The amendment was still law as of press time, although it was in danger of expiring in March if not renewed. That said, strong political support for states’ rights on marijuana legalization is likely to force Congress to maintain a hands-off policy toward MMJ businesses. The main question is how.

Until now, the Rohrabacher protections have been approved as an amendment to the federal budget, meaning that the measure needed to be reapproved on an annual basis. But for the past two years, Congress has kept the 2015 federal budget in place instead of writing a new one.

It’s questionable whether the Rohrabacher-Blumenauer Amendment will be attached to any new budget. If not, those MMJ company protections will cease to exist.

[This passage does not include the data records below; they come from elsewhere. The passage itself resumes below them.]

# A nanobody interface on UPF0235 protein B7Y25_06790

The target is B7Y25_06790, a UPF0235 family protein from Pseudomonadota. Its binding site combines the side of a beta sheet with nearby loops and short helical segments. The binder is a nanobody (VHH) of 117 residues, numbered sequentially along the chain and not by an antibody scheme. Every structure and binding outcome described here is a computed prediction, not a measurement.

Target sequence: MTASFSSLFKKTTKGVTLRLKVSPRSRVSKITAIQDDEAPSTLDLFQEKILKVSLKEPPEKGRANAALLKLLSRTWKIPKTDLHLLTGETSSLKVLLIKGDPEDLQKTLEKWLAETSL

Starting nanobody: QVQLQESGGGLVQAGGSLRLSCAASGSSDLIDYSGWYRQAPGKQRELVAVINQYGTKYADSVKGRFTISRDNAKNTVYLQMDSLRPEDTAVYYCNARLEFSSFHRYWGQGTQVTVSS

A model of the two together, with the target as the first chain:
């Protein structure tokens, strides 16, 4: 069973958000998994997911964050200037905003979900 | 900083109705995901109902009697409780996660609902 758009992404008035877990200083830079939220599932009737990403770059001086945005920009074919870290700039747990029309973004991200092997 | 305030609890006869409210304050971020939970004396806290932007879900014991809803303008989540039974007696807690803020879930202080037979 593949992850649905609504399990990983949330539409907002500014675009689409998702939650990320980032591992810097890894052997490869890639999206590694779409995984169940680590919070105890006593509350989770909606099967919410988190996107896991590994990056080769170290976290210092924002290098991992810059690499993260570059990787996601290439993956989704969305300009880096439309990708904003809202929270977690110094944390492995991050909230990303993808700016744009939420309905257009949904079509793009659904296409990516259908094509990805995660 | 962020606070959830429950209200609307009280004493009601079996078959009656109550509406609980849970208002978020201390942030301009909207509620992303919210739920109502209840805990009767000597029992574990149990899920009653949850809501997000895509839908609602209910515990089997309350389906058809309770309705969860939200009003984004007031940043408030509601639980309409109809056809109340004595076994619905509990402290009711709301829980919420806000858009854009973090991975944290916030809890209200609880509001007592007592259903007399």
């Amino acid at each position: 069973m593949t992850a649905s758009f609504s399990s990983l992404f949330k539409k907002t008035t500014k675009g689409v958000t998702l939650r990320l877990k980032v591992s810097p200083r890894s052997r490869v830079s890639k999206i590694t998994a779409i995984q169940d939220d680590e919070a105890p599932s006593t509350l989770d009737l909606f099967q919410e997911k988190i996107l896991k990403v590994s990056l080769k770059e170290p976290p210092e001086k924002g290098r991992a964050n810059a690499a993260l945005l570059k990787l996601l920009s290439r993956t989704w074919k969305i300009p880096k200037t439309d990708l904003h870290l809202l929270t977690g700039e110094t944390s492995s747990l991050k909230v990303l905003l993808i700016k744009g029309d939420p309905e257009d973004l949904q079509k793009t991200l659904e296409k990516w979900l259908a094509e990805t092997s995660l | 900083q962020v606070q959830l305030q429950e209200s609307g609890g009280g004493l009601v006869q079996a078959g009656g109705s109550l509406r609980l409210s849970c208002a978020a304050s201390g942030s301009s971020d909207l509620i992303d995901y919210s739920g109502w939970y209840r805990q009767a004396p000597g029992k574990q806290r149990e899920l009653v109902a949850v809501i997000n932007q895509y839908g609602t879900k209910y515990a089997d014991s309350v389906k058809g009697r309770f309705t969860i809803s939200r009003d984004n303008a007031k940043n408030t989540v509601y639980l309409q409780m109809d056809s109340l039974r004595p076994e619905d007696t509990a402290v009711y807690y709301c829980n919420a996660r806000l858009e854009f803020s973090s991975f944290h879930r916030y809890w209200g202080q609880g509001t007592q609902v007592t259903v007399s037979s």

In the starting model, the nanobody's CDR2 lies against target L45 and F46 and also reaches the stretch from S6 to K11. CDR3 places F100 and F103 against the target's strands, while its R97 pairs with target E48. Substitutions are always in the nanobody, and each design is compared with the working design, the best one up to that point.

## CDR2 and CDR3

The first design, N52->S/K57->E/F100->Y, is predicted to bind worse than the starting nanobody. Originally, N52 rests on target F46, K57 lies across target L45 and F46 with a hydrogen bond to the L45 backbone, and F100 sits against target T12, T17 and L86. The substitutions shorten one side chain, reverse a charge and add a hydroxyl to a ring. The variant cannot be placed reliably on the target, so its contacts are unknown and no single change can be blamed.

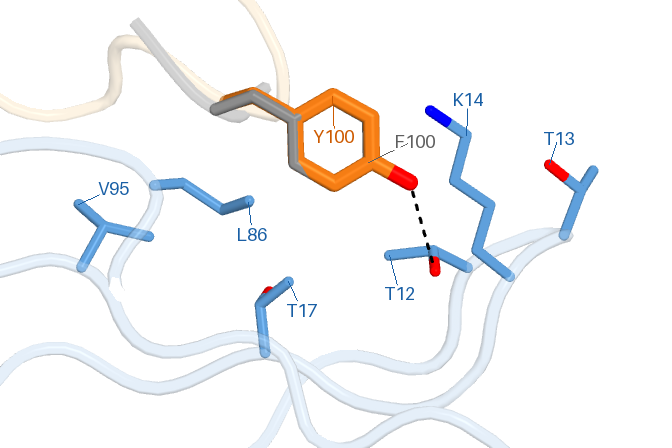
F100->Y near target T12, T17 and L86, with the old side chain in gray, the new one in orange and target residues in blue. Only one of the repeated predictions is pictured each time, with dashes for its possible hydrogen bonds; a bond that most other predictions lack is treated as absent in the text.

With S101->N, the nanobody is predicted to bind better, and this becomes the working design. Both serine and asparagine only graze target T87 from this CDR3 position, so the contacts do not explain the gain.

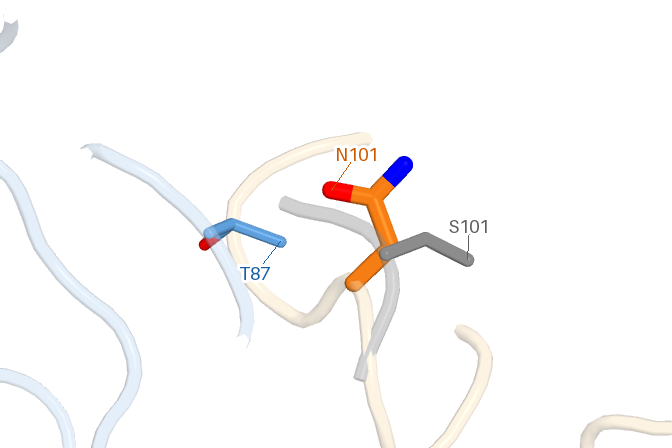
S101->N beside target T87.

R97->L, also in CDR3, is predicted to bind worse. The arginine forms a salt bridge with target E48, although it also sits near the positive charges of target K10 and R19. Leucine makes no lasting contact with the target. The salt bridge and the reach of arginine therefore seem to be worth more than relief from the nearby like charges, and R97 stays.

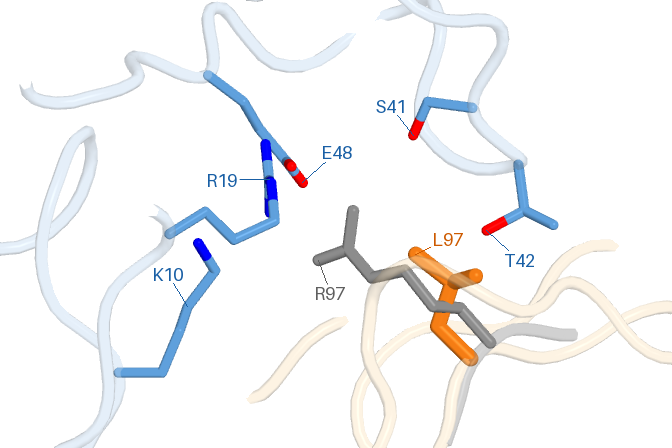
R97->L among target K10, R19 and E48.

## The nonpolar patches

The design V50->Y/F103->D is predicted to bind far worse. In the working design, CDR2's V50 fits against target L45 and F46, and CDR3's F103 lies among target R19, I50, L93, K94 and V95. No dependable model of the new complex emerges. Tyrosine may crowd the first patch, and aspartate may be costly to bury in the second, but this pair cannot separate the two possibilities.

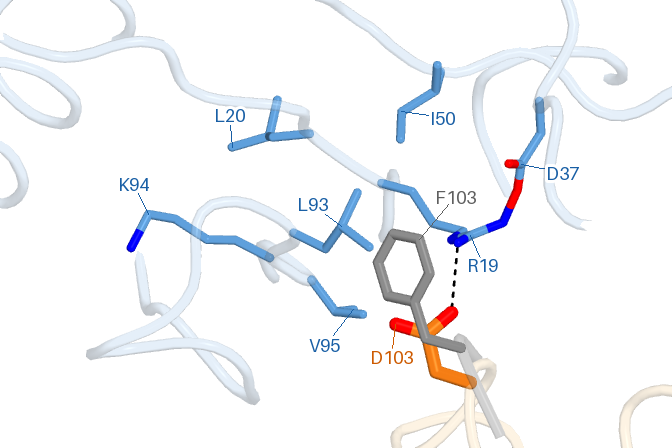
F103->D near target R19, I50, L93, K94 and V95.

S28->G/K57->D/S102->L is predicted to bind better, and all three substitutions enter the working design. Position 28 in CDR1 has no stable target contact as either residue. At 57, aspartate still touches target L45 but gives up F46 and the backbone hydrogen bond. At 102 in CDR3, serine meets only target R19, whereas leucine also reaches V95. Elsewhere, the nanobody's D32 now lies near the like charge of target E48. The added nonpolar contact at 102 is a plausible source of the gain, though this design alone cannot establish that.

However, it’s quite likely that Congress could pass a stand-alone bill to prevent Sessions from attacking legal MMJ businesses. Such bills have been repeatedly introduced over the years, but none have gained any real momentum.

That could change this year, given the growing bipartisan support on Capitol Hill for medical cannabis, or at least for the rights of states to chart their own courses on MMJ.

That does not mean MMJ business owners should be complacent. By all means, consult an attorney to make sure your company is covered and that there aren’t any liabilities.

But as long as the Rohrabacher-Blumenauer Amendment – or its language – remains in federal law, there’s not much Sessions or his U.S. attorneys can do to stop you.